In an interview with OncLive
, Dorff highlighted the key points of her presentation, including the integration of chemotherapy into the frontline setting and the development of biomarkers to personalize treatment in this population.
OncLive: Can you provide an overview of your lecture at this State of the Science Summit?
: I discussed the role of chemotherapy in hormone-sensitive prostate cancer. This is largely based on the very exciting CHAARTED trial results that were presented at the 2014 ASCO Annual Meeting by Dr. Chris Sweeney. However, there are 2 other large randomized studies that have shed some light on this. We looked at those 3 trials and then some practical tips as to how to select patients for whom this is the right approach.
What are the big takeaways from those trials?
The big takeaway is that we always knew chemotherapy worked for prostate cancer, but we used it at the time of castration resistance—when hormone therapy was starting to fail. These trials show that using it early for a newly diagnosed patient with metastatic prostate cancer who is just starting out on hormone therapy actually creates an even bigger impact. However, there are some caveats.
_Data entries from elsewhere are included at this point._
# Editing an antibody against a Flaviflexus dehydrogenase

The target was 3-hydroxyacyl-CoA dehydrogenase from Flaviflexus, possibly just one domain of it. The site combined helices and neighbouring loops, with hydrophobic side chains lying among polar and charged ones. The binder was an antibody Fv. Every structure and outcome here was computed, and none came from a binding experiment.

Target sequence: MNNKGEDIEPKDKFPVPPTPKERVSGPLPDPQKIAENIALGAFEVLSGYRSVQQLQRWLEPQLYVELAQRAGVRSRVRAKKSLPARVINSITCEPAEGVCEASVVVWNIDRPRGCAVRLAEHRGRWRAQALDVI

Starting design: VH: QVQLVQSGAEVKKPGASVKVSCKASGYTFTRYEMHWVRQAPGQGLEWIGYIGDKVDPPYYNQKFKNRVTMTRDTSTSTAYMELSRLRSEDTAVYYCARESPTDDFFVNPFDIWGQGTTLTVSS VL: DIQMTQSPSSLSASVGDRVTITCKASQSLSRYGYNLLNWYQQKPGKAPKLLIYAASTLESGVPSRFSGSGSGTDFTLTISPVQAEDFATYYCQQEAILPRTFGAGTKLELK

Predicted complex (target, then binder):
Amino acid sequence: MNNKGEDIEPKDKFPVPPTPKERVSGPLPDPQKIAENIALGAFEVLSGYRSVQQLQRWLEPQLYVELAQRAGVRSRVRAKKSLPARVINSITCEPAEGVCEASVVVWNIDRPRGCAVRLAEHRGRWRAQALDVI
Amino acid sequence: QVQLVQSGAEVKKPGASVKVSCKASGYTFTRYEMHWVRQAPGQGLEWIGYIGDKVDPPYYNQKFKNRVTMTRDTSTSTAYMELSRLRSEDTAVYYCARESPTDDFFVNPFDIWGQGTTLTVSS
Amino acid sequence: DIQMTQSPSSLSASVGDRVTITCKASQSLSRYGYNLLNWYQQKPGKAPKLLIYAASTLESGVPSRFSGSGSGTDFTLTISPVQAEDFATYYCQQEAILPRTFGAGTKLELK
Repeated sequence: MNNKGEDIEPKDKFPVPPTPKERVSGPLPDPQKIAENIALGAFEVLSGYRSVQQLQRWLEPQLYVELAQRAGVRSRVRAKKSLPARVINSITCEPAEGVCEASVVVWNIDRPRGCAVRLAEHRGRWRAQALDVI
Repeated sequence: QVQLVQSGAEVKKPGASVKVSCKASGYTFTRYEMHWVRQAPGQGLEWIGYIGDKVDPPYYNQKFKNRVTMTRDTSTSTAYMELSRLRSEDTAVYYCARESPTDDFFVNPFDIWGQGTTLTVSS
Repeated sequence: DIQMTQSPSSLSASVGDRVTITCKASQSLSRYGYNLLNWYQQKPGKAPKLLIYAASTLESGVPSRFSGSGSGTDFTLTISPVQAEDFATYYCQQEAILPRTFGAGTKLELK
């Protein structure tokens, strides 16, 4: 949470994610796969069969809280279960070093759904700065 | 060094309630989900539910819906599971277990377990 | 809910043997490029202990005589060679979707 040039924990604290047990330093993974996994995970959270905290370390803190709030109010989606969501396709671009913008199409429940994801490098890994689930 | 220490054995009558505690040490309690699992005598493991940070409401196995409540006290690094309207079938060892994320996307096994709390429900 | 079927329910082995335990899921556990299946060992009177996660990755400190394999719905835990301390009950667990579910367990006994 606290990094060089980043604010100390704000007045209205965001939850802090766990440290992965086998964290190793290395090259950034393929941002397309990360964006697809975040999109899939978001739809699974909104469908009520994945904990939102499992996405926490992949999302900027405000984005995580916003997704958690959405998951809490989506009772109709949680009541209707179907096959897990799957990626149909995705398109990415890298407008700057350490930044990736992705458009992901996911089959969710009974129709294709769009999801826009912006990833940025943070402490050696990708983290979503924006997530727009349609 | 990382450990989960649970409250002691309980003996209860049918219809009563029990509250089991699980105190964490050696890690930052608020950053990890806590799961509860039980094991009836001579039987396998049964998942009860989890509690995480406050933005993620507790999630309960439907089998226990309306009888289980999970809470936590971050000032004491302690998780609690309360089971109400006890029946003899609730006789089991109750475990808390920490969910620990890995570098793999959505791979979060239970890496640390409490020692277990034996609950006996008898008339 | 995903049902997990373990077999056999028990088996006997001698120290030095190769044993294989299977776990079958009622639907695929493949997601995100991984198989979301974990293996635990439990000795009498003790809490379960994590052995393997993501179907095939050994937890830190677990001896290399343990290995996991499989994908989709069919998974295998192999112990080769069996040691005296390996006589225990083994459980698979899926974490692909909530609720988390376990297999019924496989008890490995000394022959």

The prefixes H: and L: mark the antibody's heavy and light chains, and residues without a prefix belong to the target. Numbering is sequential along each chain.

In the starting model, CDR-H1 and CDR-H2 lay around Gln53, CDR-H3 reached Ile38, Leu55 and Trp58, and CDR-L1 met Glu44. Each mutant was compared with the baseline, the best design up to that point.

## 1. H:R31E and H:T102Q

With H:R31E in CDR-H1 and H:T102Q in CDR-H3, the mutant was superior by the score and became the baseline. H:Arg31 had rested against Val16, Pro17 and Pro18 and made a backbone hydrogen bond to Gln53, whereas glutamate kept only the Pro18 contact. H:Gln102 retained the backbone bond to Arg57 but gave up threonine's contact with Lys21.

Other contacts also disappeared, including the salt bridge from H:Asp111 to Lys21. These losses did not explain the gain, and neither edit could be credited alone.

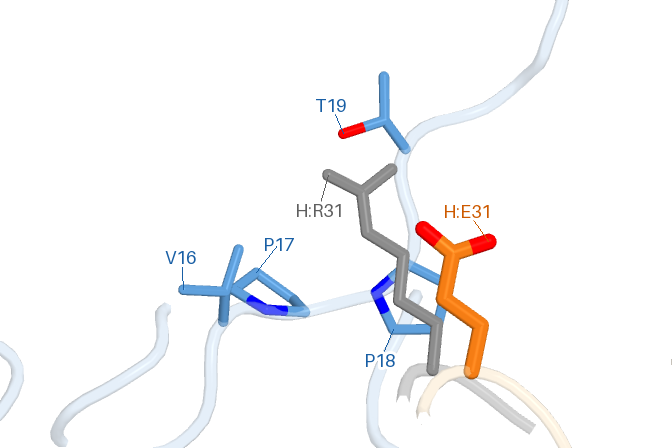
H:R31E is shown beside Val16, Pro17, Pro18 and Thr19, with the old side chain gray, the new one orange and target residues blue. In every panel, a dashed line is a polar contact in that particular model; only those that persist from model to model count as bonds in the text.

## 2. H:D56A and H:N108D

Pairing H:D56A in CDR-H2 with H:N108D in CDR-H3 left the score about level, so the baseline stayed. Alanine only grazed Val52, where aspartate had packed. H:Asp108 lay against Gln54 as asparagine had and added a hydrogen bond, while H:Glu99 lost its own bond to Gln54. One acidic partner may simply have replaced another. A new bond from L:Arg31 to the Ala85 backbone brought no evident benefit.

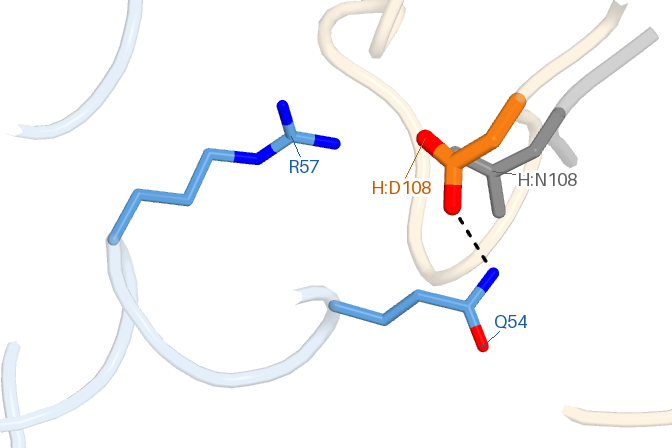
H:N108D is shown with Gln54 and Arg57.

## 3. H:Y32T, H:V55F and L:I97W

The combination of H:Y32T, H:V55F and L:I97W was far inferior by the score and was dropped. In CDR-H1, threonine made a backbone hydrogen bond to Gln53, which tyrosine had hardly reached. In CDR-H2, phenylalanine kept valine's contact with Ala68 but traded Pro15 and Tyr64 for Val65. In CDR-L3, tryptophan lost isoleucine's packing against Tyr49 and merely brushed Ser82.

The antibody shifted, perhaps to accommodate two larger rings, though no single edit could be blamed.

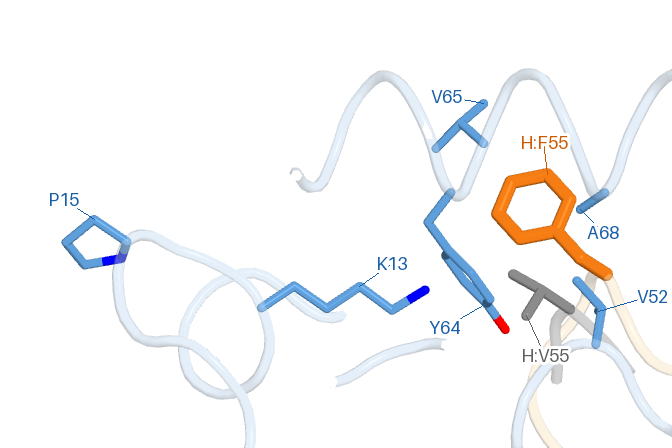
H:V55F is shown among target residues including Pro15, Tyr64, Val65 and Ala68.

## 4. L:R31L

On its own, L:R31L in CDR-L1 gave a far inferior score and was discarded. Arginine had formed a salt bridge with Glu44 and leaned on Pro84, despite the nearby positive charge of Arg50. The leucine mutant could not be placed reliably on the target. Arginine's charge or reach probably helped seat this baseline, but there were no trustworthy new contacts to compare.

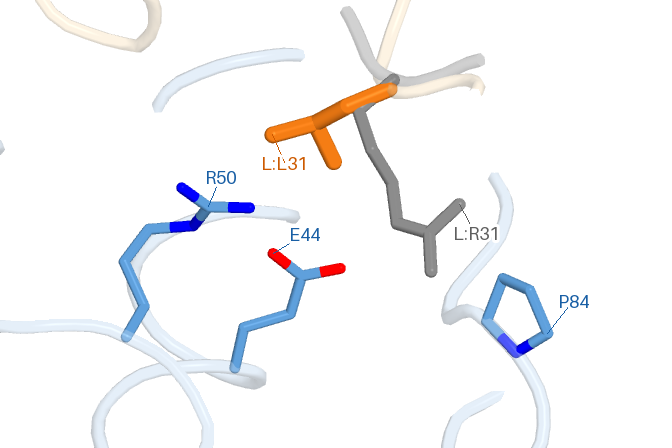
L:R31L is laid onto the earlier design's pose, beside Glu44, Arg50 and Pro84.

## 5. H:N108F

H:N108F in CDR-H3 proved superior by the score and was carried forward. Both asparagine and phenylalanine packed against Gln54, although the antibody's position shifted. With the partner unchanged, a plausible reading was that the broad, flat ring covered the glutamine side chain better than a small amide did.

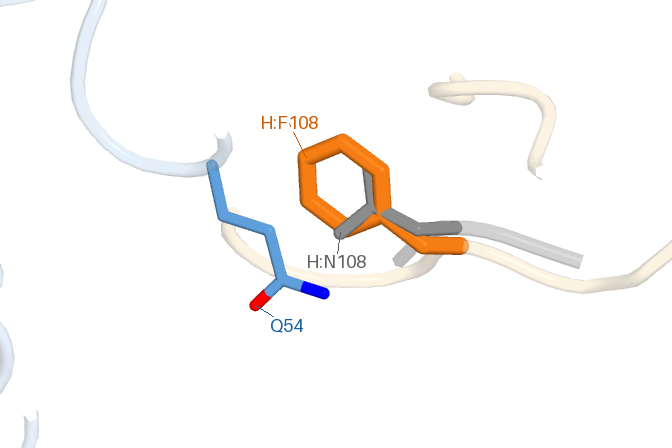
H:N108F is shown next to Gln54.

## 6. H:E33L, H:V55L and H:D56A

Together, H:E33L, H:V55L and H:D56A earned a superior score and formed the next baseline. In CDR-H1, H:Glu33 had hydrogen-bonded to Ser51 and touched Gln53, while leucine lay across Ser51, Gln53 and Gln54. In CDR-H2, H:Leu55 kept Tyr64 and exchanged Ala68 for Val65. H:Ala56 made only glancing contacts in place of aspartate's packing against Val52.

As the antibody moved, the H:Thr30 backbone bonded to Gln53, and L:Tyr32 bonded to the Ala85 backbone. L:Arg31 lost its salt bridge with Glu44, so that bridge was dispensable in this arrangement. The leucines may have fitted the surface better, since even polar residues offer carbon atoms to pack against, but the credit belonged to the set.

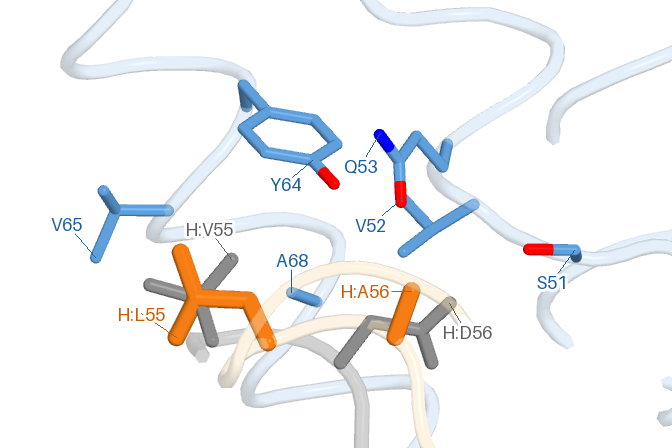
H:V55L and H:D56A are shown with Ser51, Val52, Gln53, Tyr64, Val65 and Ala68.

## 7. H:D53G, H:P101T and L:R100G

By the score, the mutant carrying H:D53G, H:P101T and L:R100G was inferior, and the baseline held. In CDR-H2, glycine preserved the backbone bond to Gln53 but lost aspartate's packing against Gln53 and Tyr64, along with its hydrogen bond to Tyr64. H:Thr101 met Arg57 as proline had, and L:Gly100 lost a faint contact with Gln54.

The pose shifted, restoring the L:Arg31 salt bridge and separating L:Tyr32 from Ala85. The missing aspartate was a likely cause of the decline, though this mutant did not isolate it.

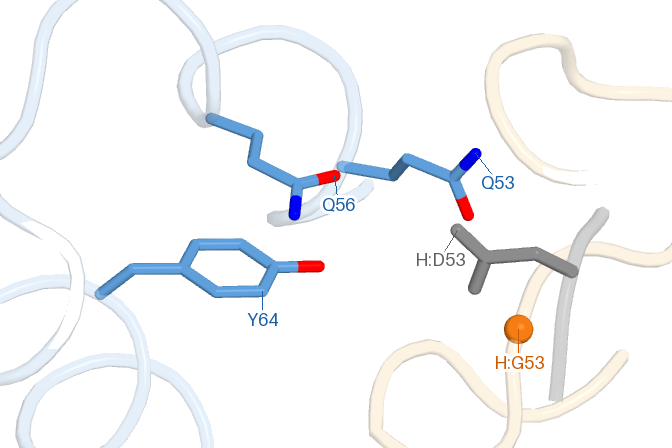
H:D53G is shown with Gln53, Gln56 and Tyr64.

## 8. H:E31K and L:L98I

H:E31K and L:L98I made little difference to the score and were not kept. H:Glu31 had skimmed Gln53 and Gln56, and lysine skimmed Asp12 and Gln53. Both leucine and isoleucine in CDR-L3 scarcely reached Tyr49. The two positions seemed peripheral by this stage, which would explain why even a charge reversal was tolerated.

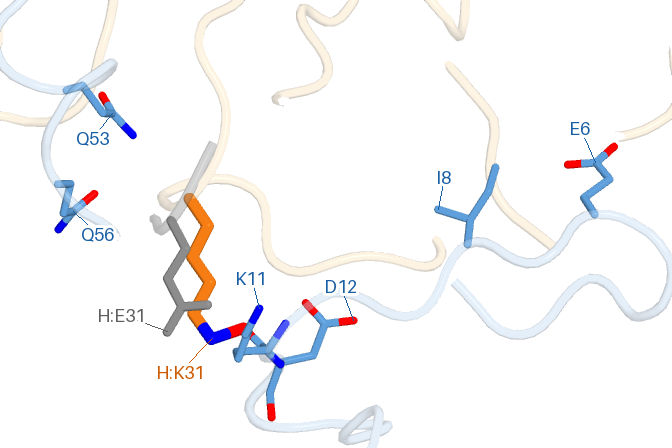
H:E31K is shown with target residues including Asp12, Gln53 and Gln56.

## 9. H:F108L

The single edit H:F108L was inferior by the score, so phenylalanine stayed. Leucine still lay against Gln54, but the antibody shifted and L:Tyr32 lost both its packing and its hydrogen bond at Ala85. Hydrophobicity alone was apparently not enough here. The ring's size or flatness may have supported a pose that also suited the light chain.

Chemotherapy has its toxicities and there may be certain groups of patients, particularly high-volume patients, for whom the benefit is much greater and worth any risk that comes with it.
The first study is CHAARTED, which was the intergroup trial of ADT alone or with 6 doses of docetaxel upfront. The second trial is the GETUG 14 study, which were similarly patients with metastatic prostate cancer receiving upfront hormone therapy alone or 9 cycles of docetaxel. The third study is STAMPEDE, which is a very large study—about 2000 patients and 4 arms— and was much more complicated. The standard of care was ADT with or without radiation therapy, and then 3 non-standard arms: one with zoledronic acid, one with docetaxel, and one with both. This is also a little bit of a different study because it wasn’t purely a metastatic population. There were some high-risk or locally advanced type patients in there.
What are some factors you consider to determine what therapy is best for patients?
The high-volume versus low-volume disease is a good stratifier. It is pretty clear that someone with just a few pelvic lymph nodes and just 1 or 2 bone metastases doesn’t stand to gain as much from intensifying therapy early on. Then, you have to look at your patient’s age, frailty, and comorbidity because there is significant toxicity that can occur with docetaxel. You do get febrile neutropenia. There were some deaths on some of these trials in the chemotherapy arms.
Typically, I talk to patients about the risks. I’ll assess their robustness. Most oncologists have a good eye for someone who is going to get through chemotherapy well versus not. There are also some formal tools that can be applied, especially in a geriatric population, which is a large part of our prostate cancer population. There are geriatric comprehensive assessments that might be able to help give a more objective or quantifiable reason why someone may or may not be a good candidate for chemotherapy. However, most of us are using a lot of our gut instinct on that.
For patients with hormone-sensitive prostate cancer, is there 1 approach that is best for most patients, or does it vary from individual to individual?
These studies that tested docetaxel upfront added to hormone therapy represent a selected population. We know that clinical trials don’t always reflect everyone who presents to an oncologist’s office. That being said, they did have broad inclusion criteria and the trials are broadly applicable. However, it doesn’t mean that every single patient needs docetaxel upfront.